La démarche est inspirée par la philosophie indienne Hindu à laquelle l’auteur se réfère : elle consiste à manager la tension entre les valeurs de préservation (boîte 1), destruction (boîte 2) et création (boîte 3).

Il faut tout mener en même temps, mais l’auteur propose un ordre.

Le point de départ est de diagnostiquer son business actuel et les difficultés à générer, incuber, et lancer de nouvelles idées. Et aussi d’identifier comment l’équipe de management répartit son temps entre chacune des boîtes du modèle.

Ensuite, il convient de rechercher les signaux faibles qui pourraient potentiellement transformer notre industrie dans le futur. Ce sont ces signaux qui orienteront les conversations de la boîte 3.

Parmi ces signaux faibles, l’auteur cite les discontinuités de comportements des consommateurs et des clients, les discontinuités technologiques, l’apparition de compétiteurs inhabituels, les changements règlementaires, les nouveaux canaux de distribution.

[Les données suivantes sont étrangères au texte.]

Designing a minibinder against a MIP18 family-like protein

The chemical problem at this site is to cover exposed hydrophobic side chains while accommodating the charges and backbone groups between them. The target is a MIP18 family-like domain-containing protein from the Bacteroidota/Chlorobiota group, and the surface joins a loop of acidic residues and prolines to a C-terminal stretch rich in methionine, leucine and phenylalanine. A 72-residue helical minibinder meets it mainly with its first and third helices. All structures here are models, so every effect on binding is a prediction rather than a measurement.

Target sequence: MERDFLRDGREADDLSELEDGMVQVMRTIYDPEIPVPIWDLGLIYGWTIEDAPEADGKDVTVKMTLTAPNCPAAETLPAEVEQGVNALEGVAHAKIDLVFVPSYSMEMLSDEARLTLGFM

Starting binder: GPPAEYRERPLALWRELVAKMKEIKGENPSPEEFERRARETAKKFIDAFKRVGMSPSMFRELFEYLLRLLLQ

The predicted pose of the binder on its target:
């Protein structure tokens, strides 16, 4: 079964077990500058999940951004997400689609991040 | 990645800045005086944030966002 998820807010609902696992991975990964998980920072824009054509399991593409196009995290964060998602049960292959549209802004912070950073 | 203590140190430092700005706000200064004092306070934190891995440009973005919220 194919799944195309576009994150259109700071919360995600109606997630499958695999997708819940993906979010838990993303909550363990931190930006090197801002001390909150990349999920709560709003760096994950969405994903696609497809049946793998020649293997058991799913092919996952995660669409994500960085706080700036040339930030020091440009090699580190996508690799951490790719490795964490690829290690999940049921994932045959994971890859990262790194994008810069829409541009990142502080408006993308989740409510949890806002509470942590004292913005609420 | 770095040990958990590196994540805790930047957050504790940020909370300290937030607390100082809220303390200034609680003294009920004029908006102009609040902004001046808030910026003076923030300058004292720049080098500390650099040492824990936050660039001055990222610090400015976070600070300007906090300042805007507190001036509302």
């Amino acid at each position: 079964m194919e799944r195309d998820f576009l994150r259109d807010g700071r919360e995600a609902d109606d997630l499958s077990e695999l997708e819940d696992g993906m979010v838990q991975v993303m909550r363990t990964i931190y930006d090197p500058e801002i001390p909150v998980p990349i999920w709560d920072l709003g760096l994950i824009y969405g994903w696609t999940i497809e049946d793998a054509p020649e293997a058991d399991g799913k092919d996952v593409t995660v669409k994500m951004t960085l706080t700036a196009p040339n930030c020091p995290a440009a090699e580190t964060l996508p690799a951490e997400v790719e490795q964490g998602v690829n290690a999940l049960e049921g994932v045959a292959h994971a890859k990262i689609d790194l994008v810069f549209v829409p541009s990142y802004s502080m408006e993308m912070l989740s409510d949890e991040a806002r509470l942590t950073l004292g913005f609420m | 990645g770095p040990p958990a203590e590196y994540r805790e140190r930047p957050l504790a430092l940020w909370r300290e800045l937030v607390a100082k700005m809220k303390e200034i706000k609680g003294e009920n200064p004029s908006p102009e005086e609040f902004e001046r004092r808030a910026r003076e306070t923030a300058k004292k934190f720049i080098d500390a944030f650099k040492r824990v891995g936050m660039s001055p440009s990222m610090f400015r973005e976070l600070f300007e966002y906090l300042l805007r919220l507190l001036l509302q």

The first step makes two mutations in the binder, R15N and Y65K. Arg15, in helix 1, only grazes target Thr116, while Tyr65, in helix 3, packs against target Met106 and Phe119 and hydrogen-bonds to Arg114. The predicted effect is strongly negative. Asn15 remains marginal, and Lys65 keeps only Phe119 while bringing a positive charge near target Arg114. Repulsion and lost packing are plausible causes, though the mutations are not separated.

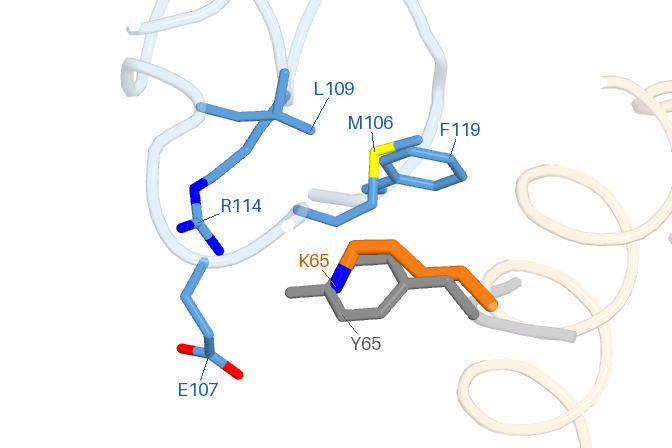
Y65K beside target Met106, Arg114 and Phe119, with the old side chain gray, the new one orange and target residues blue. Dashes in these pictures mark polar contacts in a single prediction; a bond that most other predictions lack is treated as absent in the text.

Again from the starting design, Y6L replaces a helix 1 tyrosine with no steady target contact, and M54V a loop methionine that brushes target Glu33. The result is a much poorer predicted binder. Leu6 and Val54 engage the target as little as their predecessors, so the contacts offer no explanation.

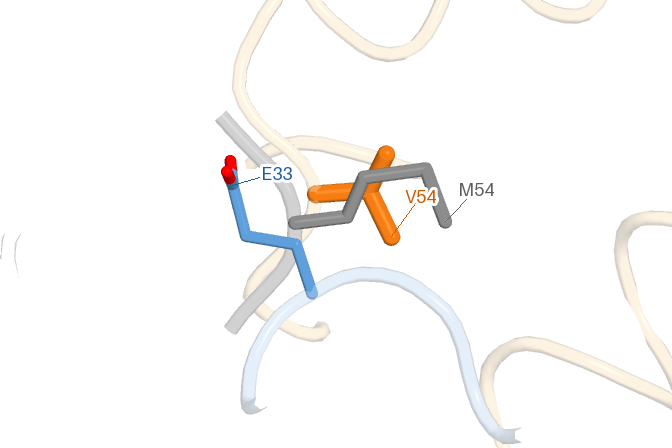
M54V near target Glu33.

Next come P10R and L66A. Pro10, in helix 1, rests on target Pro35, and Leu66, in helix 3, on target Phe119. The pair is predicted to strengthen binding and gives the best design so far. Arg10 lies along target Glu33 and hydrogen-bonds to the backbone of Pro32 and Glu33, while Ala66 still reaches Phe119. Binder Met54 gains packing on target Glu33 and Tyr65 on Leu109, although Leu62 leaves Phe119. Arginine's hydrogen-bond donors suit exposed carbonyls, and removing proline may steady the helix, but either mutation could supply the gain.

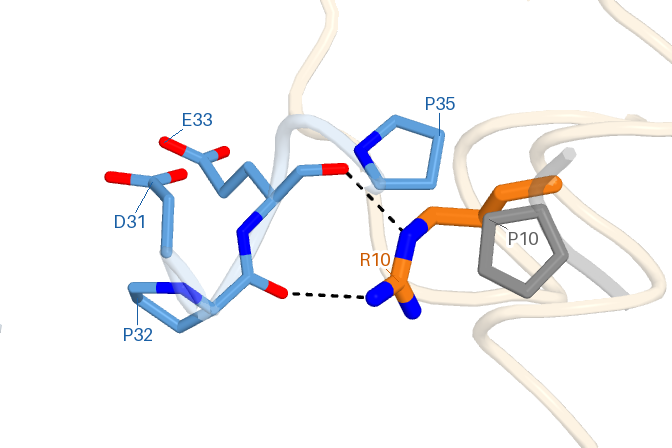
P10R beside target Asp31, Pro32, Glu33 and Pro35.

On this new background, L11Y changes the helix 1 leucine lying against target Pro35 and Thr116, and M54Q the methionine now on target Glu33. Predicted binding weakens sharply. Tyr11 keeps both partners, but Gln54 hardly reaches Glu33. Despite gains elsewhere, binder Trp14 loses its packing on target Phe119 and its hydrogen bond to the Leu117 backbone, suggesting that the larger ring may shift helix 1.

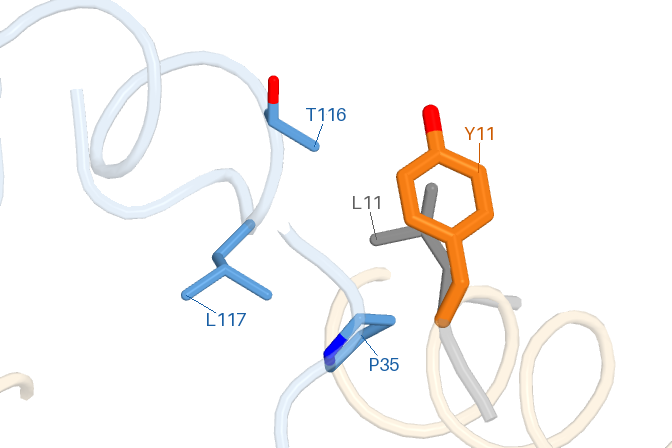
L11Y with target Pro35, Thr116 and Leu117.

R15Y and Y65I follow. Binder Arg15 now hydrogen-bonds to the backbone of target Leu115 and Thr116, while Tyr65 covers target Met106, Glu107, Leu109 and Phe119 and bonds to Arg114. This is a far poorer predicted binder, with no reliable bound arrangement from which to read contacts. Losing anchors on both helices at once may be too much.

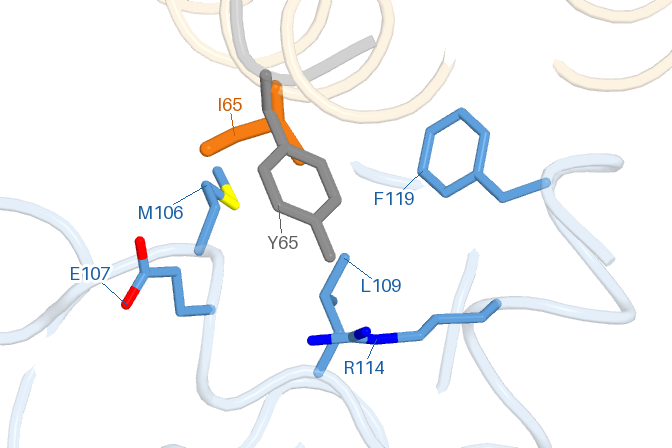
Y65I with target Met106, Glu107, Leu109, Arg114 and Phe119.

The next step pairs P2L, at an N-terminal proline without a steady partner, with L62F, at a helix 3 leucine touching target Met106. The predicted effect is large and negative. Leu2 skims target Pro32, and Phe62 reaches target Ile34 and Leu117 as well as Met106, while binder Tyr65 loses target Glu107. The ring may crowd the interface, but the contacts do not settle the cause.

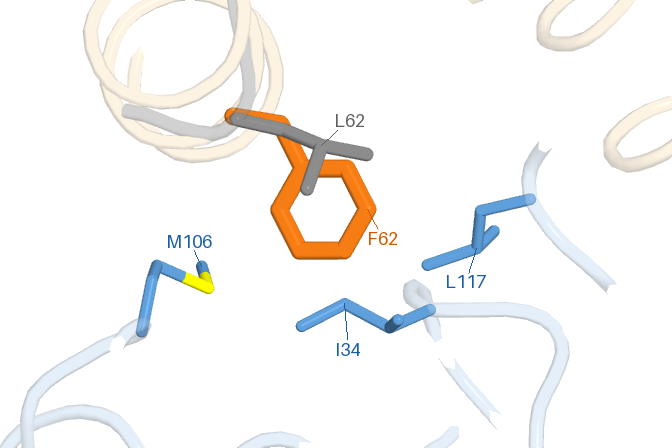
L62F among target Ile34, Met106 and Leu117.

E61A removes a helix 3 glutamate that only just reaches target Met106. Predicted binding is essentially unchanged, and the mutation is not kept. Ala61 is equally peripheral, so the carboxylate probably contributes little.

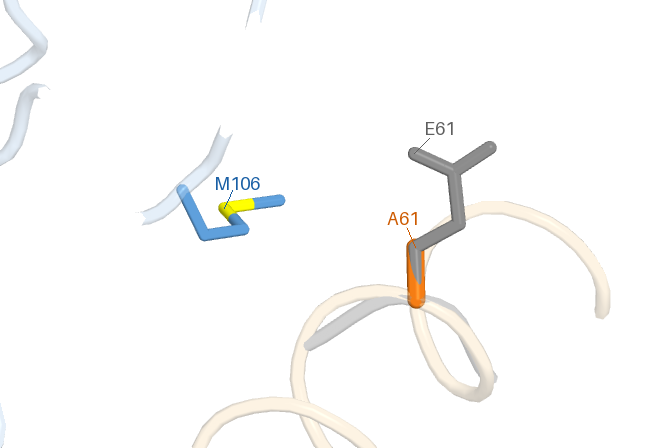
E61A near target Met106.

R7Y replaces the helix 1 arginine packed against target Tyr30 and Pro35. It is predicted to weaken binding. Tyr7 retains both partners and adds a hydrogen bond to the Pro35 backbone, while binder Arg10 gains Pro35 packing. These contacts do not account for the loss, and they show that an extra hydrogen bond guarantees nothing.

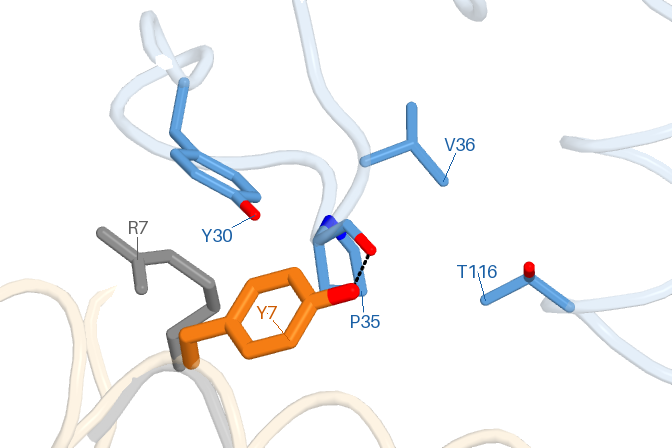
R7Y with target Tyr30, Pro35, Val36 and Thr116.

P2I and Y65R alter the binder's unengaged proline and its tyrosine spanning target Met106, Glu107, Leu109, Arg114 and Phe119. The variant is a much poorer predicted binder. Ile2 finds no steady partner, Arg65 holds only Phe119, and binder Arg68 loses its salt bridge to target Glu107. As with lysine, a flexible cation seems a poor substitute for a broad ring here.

C’est à partir de là que va être alimentée la boîte numéro 3, celle où l’on va créer le futur. La démarche est à l’inverse d’une planification classique. On ne va pas chercher à tout prévoir, et à planifier le futur, mais au contraire fonctionner par expérimentation, essai-erreur. Il s’agit plus de se préparer à se mouvoir et à agir dans l’incertain plutôt que de chercher les réponses à tout. Et pour cela il va falloir créer une « culture de la boîte 3 » dans toute l’organisation.

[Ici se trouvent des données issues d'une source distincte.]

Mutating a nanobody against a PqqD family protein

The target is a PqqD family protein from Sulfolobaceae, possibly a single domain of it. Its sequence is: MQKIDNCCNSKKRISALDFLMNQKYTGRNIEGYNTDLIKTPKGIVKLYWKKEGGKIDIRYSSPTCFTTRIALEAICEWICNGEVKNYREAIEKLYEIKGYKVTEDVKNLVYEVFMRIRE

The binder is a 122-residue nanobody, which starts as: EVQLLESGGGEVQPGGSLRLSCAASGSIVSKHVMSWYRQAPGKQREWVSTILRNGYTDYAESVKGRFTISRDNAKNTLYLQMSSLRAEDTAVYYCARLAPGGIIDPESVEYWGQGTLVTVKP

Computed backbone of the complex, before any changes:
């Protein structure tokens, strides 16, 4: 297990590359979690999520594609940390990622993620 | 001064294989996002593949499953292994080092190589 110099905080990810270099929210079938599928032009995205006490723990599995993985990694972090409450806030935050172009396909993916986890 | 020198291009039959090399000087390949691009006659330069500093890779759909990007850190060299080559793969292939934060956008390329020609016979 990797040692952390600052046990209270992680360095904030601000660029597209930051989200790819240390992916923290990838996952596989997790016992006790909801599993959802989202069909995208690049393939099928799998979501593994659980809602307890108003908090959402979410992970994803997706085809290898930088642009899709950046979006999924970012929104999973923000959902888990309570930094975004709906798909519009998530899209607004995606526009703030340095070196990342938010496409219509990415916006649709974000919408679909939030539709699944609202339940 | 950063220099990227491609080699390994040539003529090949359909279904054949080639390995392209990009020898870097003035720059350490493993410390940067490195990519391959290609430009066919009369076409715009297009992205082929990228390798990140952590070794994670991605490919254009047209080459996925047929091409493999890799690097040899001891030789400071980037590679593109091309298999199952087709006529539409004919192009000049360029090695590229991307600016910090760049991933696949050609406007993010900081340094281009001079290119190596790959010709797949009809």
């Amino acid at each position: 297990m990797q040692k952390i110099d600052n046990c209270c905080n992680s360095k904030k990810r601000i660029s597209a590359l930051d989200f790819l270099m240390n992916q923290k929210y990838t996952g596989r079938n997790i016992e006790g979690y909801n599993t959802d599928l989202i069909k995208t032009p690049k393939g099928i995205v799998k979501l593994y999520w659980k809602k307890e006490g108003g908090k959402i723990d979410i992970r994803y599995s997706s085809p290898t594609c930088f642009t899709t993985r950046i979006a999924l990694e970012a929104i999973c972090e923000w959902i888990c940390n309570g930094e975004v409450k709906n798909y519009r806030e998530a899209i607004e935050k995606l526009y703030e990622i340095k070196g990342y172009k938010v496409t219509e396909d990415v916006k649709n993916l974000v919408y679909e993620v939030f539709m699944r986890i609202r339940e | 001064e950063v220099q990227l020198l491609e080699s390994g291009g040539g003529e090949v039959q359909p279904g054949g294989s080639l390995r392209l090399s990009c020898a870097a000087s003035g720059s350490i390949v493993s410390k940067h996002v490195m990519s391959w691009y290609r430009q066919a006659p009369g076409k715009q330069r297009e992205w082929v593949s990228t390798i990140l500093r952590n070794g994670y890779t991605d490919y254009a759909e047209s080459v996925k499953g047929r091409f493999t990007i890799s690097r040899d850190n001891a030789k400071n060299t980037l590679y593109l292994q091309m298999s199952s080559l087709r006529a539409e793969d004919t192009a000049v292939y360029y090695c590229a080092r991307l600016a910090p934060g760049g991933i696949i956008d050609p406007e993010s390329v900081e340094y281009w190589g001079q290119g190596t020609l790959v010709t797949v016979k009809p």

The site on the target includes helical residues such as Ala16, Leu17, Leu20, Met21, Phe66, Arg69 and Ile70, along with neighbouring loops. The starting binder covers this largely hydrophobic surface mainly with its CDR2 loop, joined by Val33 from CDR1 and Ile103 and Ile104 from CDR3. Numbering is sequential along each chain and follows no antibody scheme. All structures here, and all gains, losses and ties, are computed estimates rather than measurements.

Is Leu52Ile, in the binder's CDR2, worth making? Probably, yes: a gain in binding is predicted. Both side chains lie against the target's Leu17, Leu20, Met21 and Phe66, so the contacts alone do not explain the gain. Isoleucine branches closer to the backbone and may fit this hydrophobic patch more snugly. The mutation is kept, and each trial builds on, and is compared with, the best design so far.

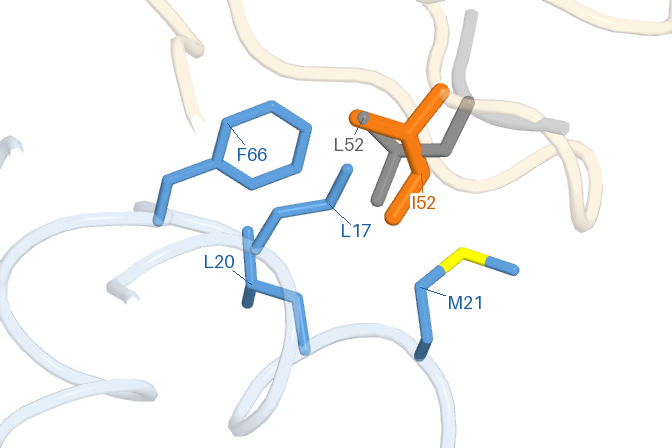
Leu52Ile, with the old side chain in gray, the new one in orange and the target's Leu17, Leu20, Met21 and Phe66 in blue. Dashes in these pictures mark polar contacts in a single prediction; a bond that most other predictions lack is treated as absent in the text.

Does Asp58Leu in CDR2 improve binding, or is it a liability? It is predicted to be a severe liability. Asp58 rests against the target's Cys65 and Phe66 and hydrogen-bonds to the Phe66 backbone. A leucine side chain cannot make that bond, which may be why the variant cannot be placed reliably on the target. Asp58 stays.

Pour que toutes les idées et expérimentations de la boîte 3 puissent se développer, il va falloir s’occuper aussi de la boîte numéro 2. Cette boîte numéro 2, c’est celle où viennent mourir les idées de la boîte numéro 3 : « On l’a déjà fait », « ça ne marchera pas chez nous », « on a toujours fait comme ça, pourquoi changer ? », on connaît toutes ces expressions que l’on entend régulièrement.

Pour s’en sortir, l’auteur recommande de pratiquer ce qu’il appelle « l’oubli sélectif », et pour cela éviter les pièges, tels que le piège de la compétence de ceux qui ont réussi dans le passé, et qui sont convaincus que ce sont les mêmes compétences qu’il faut continuer à développer dans le futur. Cela fait penser à toutes les bêtises qu’ont fait faire aux entreprises toutes ces planifications de GPEC (gestion prévisionnelle des Emplois et des Compétences), qui ont précisément enfermé le management dans la reproduction trop fidèles des schémas du passé.

Mais aussi le piège de la cannibalisation : ce piège qui fait croire aux dirigeants que de nouveaux business models risquent de mettre en danger le modèle actuel avec les clients actuels. C’est finalement la peur qui empêche de voir les changements, cette peur qui n’a pas vu venir le danger des nouveaux entrants qui « Ubérisent » les modèles traditionnels.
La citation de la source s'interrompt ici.